Por eso precisamente, porque vivimos bajo la vorágine de una
época que recuerda aquel reinado de los “Tiempos sombríos” del que hablara
Bertolt Brecht, la lectura de El mundo de ayer. Memorias de un europeo de
Stefan Zweig (Viena, 1881, Petrópolis, Brasil, 1942) nos brinda un documento
biográfico de primera mano sobre los efectos políticos y morales que es capaz de
desatar el odio irracional que portan consigo alguno de esos discursos de
barbarie que, como sucede hoy con el integrismo islámico, o ayer con el nazismo
o el comunismo, instituyen un “dogma deliberado y programático de antihumanidad”

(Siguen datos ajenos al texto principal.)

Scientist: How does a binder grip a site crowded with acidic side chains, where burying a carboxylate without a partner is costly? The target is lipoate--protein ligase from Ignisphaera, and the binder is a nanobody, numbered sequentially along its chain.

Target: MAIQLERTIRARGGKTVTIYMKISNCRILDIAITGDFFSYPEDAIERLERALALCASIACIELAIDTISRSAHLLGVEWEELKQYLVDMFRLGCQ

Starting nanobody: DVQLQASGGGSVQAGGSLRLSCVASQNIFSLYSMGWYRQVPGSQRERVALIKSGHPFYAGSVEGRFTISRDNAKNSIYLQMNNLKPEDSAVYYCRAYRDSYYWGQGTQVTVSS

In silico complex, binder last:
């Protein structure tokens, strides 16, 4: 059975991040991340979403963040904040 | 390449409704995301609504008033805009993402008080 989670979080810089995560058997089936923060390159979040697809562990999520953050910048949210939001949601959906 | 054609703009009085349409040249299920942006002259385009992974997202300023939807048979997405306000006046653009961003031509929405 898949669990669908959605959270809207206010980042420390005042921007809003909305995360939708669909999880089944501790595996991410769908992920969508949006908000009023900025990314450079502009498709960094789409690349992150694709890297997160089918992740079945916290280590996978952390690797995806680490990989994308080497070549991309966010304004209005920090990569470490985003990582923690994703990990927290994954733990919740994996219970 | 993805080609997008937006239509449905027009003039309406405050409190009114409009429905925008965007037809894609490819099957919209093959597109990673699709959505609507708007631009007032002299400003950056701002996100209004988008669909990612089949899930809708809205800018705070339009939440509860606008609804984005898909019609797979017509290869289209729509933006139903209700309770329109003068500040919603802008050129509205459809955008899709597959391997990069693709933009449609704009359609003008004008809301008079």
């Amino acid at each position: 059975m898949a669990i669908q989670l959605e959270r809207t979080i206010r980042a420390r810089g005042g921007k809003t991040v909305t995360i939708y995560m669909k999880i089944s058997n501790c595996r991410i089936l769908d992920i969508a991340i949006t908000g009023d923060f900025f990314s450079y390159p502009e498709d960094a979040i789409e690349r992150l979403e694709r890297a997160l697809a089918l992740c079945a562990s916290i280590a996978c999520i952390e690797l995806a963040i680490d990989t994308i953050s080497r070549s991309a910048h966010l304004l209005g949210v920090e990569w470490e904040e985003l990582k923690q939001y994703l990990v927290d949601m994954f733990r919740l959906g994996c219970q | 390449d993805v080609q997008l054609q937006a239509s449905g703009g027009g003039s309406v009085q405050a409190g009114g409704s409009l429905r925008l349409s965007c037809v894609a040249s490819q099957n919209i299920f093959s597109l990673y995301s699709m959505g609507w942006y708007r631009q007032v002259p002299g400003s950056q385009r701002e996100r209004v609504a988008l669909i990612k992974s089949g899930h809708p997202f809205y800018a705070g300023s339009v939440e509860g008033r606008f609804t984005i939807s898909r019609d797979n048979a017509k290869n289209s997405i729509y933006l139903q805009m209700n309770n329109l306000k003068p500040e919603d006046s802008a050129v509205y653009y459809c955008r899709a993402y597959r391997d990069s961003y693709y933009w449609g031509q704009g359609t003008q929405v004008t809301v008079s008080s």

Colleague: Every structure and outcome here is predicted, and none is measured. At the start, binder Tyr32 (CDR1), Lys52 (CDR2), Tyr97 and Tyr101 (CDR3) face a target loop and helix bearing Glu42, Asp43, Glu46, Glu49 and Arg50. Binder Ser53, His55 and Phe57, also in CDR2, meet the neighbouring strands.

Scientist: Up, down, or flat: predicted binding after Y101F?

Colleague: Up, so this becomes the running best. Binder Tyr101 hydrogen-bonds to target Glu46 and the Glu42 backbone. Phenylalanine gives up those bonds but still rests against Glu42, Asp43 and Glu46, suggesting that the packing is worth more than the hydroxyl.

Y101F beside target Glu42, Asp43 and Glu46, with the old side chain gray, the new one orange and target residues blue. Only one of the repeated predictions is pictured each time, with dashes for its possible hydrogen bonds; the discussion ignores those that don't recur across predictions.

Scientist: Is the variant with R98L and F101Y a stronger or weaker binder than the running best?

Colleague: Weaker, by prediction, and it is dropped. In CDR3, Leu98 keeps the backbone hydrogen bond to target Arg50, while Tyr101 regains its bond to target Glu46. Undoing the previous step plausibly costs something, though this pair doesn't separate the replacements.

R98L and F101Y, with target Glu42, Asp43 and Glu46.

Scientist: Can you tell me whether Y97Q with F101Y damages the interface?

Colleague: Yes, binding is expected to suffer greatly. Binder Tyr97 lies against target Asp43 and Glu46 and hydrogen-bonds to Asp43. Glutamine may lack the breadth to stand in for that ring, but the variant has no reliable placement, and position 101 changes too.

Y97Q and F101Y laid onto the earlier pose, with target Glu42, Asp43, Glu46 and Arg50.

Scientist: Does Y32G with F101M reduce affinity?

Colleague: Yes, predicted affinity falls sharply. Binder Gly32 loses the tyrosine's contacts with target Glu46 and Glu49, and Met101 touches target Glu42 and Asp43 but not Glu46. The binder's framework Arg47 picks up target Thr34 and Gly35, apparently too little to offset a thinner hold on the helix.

que aboca a los hombres a esa vivencia atroz del horror y el odio
colectivos.
Escritas en su mayor parte en la
habitación del hotel brasileño en el que vivía exiliado, las memorias que
reseñamos aquí fueron terminadas poco antes de que se suicidara, dos años
después de su huida de Europa
Comenzadas cuando Zweig decidió abandonar Europa en la
primavera de 1940, estas memorias fueron cobrando forma bajo el efecto de las
noticias que hablaban del imparable avance de los pánzer de Hitler. De hecho, la
descripción que hace de su estancia juvenil en el París de antes de la Primera
Guerra Mundial se haya mediatizada por el hecho de saber que la capital francesa
acababa de caer en manos alemanas, de modo que aquella imagen luminosa y
brillante, repleta de encanto y felicidad que tenía alojada en su memoria nos la
muestra entenebrecida por la sombra de la svástica que se proyectaba al tiempo
de redactar las páginas dedicadas a sus vivencias parisinas. Escritas en su
mayor parte en la habitación del hotel brasileño en el que vivía exiliado y sin
más ayuda que el pasado que llevaba “detrás de la frente”, las memorias que
reseñamos aquí fueron terminadas poco antes de que se suicidara, dos años
después de su huida de Europa, quizá porque como anticipa premonitoriamente en
su prólogo: “¡hablad, recuerdos, elegid vosotros en lugar de mí y dad al menos
un reflejo de mi vida antes de que se sumerja en la oscuridad!”.
Decía
Hofmannsthal con esa sabiduría estética que hizo de él uno de los poetas más
grandes que dio el desquiciado siglo XX que “la riqueza, lo que moralmente es
posible, está representada interiormente en formas, no en conceptos. Así se
distingue al que ha penetrado en el templo de la formación del que permanece en
el umbral”. Y esto es lo que precisamente se percibe desde la primera página del
libro que comentamos: esa formación sólida que engendra la libertad de los
espíritus egregios y que toma nota de la pluralidad del mundo sin perder la
cohesión necesaria para la vida. Por eso resulta llamativa la serenidad
admirativa con la que Zweig escribe sobre la seguridad del universo paterno en
el que nació y que las generaciones posteriores desbarataron debido a un exceso
de vitalidad fáustica y, sobre todo, a una autoconfianza ciega en las
posibilidades que irradiaba una Modernidad burguesa que se creía capaz, incluso,
de digerir su propia negación.
Lo más significativo del libro es
contemplar el atractivo trágico de los detalles de la vida de un hombre
excepcional que fue capaz de seguir viviendo obsesionado por el fenómeno
misterioso de la “creación” artística y, con ella, del cultivo de la belleza y
la eternidad
En este sentido, las memorias de Stefan Zweig tienen mucho de
esa reflexión que Machado de Assis comenta en Esaú y Jacob cuando dice:
“Querido amigo, yo no sé cómo ocurrió todo, y así te lo cuento. Si no hay más
remedio lo explico, con la condición de que ello no se convierta en habitual.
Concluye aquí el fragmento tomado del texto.